吉澤 ……まあ、雑談的に言いますと、みんな大学1年生の頃はやる気がないわけですよ。(受験から解放された反動で)遊びに来てる。一方、当時は僕も尖っていたから、そんな人たちと机を並べるのが嫌だったんです。『俺はもっとやる気がある』みたいな(笑)
でもよく考えると、周りの意識高かろうが低かろうが、自分がやればいいだけの話ですよね。それで気持ちが整ったので、周りのことは気にせず自分のやりたいことをしようと。
そう思い立ったとき、ちょうど化学発光や生物発光という現象――有名どころではチョウチンアンコウやヒカリキンメダイですね。発光微生物と共生することで光るのです――を研究している先生と出会い、光る微生物の研究を始めました。博士課程から東大に移りましたが、ずっと海洋微生物を研究しています。
―― 海洋微生物がご専門ですが、海に限定しているのはなぜですか?
吉澤 発光生物は海に多く、淡水にはほとんどいないからです。ウミホタルはいるけれどイケホタルはいません。
海に囲まれた日本だが、海の研究者は少ない
吉澤 意外に思われるかもしれませんが、日本には海の研究ができる大学は多くありません。
―― 海に囲まれた島国ですし、漁業も盛んなので、海洋の研究は多くの場所で行なわれているものだとばかり。
吉澤 海の研究に必要な「研究船を持っている大学」が日本には多くないのです。そもそも、参入障壁が高いようなイメージを持たれているかもしれません。
「海を研究したい」という人は、水産、農学、生物学などさまざまな分野に薄く広くいらっしゃいます。
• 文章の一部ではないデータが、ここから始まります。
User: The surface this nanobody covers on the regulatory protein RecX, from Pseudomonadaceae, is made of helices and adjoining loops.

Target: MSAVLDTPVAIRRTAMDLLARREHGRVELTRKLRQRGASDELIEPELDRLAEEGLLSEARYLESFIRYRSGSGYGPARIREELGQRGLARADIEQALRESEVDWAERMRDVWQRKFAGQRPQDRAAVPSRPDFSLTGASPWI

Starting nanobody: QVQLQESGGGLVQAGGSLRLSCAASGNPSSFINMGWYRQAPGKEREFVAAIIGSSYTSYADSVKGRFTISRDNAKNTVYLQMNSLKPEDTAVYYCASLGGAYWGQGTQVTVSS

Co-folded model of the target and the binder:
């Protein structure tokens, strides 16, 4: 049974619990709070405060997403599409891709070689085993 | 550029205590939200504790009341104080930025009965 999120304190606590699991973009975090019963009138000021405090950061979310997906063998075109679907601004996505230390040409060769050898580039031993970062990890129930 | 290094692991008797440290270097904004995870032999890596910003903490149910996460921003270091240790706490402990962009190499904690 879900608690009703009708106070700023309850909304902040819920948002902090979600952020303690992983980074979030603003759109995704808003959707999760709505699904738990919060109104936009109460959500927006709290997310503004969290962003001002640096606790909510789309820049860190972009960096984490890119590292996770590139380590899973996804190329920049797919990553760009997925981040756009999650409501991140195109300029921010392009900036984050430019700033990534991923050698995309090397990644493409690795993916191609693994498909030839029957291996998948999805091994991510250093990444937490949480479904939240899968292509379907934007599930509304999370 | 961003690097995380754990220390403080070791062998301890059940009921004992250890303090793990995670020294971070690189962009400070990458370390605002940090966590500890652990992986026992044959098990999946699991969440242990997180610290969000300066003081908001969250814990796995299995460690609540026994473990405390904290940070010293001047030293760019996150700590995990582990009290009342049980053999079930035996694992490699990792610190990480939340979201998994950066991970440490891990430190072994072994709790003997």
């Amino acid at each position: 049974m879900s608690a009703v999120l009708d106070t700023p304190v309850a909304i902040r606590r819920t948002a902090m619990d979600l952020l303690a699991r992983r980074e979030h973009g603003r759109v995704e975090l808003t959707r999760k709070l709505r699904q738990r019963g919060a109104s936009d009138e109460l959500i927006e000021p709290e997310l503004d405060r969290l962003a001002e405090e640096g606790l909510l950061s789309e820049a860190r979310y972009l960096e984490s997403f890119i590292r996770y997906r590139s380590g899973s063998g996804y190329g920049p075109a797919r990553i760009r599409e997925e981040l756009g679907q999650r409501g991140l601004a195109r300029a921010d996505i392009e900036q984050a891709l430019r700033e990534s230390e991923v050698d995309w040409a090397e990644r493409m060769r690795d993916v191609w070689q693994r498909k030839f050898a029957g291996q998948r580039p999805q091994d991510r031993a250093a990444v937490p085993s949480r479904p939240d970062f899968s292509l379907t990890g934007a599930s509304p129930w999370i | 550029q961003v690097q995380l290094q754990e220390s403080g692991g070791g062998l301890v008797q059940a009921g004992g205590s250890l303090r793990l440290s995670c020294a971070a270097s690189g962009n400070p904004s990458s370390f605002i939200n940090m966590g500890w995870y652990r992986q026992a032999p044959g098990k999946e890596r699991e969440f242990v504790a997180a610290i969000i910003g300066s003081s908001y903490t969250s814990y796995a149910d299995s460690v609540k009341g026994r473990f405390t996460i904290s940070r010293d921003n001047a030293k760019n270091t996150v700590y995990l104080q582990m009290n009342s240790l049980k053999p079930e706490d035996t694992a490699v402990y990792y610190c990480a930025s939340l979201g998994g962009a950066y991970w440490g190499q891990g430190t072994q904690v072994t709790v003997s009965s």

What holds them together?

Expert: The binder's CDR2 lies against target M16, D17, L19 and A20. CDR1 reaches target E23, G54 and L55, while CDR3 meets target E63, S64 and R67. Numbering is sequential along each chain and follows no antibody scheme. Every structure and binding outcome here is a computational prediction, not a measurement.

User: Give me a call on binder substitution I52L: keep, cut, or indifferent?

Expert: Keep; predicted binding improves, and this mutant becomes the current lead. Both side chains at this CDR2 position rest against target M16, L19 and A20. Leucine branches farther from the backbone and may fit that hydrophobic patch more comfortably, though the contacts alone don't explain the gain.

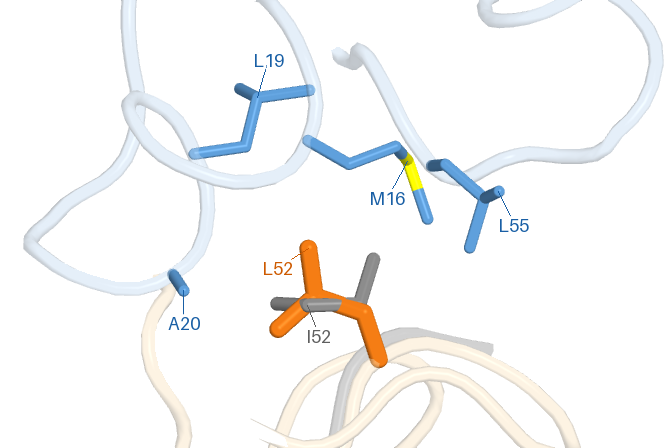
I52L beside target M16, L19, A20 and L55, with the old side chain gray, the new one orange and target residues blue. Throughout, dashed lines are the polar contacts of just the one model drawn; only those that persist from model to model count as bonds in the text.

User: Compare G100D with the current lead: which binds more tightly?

僕の場合は発光微生物から入ったので、その生き物がたまたま海にいたというだけです。実際、僕は繊維学部の高分子学科でした。
海が好きな人は世の中にすごく多い。にもかからず、海の研究をしている人は少ない。これは、どこに行けば海の研究ができるのか伝わっていない、そして何より、どうしたら研究者になれるのかわからないのだと思います。